I’ve been working in a general IT support role for about three years now, and I keep hearing how important it is to specialize. The thing is, I’m genuinely interested in a few different paths like cloud or security, but I’m worried about picking one and closing other doors. I just passed the CompTIA Security+ exam, which felt like a big step, but now I’m stuck wondering if I should dive deeper into security or use that as a foundation to explore something else entirely.
Hey, congrats on passing Security+—that’s a real milestone. Specialization can feel like closing doors, but it can also be a doorway to deeper work and bigger impact. If you loved the problem solving in security, lean into it, but you don’t have to abandon cloud curiosity entirely. What part of security excited you the most in your studies so far?
I’d frame this as a skills map rather than a simple binary choice. You’ve got a solid security foundation, so plan a few low‑risk experiments: a small cloud project that uses security controls, a lab that mimics incident response in the cloud, and see where you spend the most energy.
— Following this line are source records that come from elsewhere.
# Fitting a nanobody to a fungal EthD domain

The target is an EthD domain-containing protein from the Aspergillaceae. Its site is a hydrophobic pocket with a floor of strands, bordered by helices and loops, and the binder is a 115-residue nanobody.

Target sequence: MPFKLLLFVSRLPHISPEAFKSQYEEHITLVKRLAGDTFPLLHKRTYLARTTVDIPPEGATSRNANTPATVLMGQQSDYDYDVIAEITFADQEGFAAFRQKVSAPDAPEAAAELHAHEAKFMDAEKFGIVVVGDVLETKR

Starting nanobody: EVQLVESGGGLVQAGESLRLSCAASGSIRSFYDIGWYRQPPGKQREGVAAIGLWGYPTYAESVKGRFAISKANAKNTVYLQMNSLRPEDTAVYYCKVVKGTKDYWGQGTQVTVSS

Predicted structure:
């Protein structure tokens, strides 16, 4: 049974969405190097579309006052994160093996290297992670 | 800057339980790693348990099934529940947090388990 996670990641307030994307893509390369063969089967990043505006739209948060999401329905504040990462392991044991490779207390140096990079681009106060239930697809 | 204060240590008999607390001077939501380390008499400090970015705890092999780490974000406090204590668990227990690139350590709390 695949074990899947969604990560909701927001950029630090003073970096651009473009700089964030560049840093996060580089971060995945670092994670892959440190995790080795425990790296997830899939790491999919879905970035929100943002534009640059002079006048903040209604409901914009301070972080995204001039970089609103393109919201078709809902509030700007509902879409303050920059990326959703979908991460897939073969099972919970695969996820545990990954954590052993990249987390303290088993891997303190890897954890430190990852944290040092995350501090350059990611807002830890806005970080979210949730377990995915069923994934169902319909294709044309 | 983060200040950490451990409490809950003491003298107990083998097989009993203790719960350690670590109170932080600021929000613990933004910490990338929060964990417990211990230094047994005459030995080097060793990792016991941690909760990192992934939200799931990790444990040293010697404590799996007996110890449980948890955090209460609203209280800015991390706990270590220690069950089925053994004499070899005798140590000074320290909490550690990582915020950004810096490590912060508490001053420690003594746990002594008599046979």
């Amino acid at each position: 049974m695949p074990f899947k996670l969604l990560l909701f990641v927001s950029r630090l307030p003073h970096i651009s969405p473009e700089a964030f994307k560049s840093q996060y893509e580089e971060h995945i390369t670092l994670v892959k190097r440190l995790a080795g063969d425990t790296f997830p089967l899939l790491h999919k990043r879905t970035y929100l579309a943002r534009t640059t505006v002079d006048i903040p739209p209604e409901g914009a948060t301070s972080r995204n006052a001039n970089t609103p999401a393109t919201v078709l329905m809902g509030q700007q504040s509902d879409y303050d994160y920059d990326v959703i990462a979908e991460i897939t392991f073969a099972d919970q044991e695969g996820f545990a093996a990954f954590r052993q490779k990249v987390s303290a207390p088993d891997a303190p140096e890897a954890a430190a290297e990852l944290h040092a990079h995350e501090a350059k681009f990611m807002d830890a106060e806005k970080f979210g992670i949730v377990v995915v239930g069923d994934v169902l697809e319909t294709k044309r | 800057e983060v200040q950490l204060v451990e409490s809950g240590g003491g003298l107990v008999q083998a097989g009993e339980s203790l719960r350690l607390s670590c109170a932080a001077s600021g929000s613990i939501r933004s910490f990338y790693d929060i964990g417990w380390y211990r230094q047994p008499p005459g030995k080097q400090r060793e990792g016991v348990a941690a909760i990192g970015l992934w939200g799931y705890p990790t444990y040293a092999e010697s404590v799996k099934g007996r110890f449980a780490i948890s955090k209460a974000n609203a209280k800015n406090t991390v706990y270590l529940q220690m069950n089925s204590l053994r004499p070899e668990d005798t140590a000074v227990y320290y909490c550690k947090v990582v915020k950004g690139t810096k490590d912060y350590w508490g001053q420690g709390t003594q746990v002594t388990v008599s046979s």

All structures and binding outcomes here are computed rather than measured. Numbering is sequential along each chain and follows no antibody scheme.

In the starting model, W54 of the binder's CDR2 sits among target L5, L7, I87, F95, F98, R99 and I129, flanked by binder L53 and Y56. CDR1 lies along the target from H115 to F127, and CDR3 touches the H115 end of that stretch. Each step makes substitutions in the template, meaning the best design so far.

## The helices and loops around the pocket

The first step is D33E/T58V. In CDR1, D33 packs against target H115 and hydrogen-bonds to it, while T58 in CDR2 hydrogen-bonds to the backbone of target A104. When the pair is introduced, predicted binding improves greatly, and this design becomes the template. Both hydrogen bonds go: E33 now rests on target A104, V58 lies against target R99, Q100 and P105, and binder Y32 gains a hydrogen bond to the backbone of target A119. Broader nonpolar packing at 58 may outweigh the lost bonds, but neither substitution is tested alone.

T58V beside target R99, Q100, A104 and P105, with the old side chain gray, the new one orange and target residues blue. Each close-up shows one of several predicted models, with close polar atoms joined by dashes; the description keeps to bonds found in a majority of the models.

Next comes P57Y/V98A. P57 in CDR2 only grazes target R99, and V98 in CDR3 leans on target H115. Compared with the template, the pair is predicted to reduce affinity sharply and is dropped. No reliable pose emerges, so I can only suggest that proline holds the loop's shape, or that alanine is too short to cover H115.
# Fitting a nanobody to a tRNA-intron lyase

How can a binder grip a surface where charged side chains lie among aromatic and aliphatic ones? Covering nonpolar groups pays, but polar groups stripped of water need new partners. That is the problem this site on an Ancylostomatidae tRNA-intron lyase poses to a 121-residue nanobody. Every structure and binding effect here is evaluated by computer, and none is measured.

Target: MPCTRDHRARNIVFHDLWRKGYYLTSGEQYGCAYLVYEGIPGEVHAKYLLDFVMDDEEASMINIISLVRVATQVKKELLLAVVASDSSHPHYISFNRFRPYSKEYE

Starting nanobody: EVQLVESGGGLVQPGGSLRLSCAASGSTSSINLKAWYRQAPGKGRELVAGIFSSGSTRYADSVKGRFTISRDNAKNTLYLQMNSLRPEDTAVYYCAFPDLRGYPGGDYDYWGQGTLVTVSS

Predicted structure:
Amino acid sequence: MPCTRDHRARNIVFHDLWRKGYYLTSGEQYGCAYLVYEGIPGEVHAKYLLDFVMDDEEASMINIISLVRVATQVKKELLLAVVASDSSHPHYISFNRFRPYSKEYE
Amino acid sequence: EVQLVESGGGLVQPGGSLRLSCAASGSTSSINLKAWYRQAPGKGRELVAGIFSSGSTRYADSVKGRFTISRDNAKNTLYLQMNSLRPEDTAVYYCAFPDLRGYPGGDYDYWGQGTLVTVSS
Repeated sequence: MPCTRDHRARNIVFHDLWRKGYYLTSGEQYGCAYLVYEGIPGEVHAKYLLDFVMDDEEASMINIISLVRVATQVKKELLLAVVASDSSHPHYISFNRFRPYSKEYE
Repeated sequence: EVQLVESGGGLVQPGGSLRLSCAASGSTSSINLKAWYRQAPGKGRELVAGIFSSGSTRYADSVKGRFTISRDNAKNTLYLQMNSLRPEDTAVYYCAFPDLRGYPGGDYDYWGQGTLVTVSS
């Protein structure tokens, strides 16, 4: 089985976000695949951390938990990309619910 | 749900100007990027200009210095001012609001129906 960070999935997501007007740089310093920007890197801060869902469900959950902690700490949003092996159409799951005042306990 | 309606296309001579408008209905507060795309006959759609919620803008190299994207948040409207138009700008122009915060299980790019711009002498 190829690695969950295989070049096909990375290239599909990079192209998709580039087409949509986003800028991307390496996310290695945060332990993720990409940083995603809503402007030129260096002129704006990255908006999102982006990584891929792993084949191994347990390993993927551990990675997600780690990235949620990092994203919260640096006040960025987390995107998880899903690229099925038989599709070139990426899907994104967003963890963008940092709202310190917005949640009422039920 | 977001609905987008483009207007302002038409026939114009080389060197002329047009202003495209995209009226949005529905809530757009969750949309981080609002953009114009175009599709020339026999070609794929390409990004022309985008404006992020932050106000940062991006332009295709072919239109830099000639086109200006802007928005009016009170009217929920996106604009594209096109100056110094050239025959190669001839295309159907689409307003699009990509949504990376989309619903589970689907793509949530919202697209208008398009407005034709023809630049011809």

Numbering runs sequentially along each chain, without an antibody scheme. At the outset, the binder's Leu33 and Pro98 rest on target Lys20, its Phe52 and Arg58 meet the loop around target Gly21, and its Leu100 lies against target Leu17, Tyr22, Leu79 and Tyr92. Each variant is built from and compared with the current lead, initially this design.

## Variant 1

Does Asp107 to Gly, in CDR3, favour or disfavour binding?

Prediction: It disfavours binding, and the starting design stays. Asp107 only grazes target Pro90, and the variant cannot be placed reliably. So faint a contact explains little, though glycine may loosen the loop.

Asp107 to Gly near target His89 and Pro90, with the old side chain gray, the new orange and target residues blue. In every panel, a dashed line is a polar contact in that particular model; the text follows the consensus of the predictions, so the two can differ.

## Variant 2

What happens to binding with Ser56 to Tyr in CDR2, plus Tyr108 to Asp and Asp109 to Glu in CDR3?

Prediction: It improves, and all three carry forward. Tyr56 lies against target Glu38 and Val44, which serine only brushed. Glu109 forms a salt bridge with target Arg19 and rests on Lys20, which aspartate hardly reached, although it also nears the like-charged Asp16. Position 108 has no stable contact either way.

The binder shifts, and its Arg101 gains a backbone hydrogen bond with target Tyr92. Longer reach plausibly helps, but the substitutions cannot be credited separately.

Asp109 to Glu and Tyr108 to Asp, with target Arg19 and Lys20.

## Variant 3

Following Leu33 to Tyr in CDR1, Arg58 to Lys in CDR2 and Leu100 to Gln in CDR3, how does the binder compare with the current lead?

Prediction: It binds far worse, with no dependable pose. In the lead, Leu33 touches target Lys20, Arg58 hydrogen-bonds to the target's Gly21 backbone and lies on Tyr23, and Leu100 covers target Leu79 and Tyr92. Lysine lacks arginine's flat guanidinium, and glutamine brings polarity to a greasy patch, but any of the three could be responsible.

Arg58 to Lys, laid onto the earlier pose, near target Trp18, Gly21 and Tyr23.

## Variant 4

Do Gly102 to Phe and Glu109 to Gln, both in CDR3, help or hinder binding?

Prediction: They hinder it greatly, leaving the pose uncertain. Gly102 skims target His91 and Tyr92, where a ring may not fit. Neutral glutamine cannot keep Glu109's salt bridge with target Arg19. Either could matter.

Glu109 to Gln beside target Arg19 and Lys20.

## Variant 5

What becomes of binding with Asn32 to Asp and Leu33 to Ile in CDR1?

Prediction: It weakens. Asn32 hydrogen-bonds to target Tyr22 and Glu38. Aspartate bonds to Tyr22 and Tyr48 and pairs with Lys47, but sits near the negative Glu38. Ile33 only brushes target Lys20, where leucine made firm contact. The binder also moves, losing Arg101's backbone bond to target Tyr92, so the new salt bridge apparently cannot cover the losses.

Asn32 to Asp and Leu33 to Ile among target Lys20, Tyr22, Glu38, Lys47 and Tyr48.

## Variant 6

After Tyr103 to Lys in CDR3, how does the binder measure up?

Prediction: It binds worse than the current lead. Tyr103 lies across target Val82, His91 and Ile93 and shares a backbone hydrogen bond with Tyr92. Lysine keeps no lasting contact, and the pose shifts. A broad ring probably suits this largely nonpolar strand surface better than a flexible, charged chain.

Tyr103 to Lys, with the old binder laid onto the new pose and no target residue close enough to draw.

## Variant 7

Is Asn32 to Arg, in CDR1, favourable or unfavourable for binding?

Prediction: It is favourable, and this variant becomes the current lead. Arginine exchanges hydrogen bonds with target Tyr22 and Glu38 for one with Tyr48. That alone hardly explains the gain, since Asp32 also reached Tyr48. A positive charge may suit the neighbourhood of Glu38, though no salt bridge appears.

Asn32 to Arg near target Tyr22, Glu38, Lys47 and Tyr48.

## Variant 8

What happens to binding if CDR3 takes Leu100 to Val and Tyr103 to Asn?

The goal isn’t instant mastery but a clear signal about what sticks. Specialization can emerge from real wins rather than buzzwords. Do you prefer working with concrete configurations or more abstract architecture?
I’m skeptical that there’s a universal ladder you have to climb. Specialization matters, yes, but being good at security doesn’t forbid dabbling in cloud or devops and bringing cross‑disciplinary fluency to the table. Sometimes breadth makes you more valuable than a single badge. It’s not a betrayal to try both before choosing.
I read your concern as more about identity than headings. If cloud security pulls you, that’s a real field and it’s basically security meets cloud engineering. You might end up with a 'security for cloud' role that uses both. It’s not a bad compromise, just a different flavor. Do you worry more about landing a role or about staying interested over time?
Reframe: instead of pinning it to a single title, think of it as a toolkit. Security+ is a sturdy base; you can layer firewalling, identity, governance, and then poke into cloud design patterns. The industry often rewards people who can talk both the tech and the risk. Specialization can emerge from where you spend your energy. What kind of projects would you enjoy owning end-to-end?
Short, practical plan: set three month micro-goals for security and three for cloud, pick one minor project per month, document outcomes, and review with a mentor. Certifications can trail the projects, not drive them. You’ve got Security+—use that as a badge to open doors while you prove yourself in a cloudish project. If you were to choose one area to own for six months, what would you test first?
From my side, three years in IT has shown me that the job market rewards people who can adapt and explain tradeoffs. I once chased a shiny cert and forgot to test real needs. If you’re unsure, try a posture of learn-by-doing for a quarter, then reassess. The dance between security and cloud isn’t a bridge you build once; it shifts with vendors and your own taste. What might a week look like if you split time between them?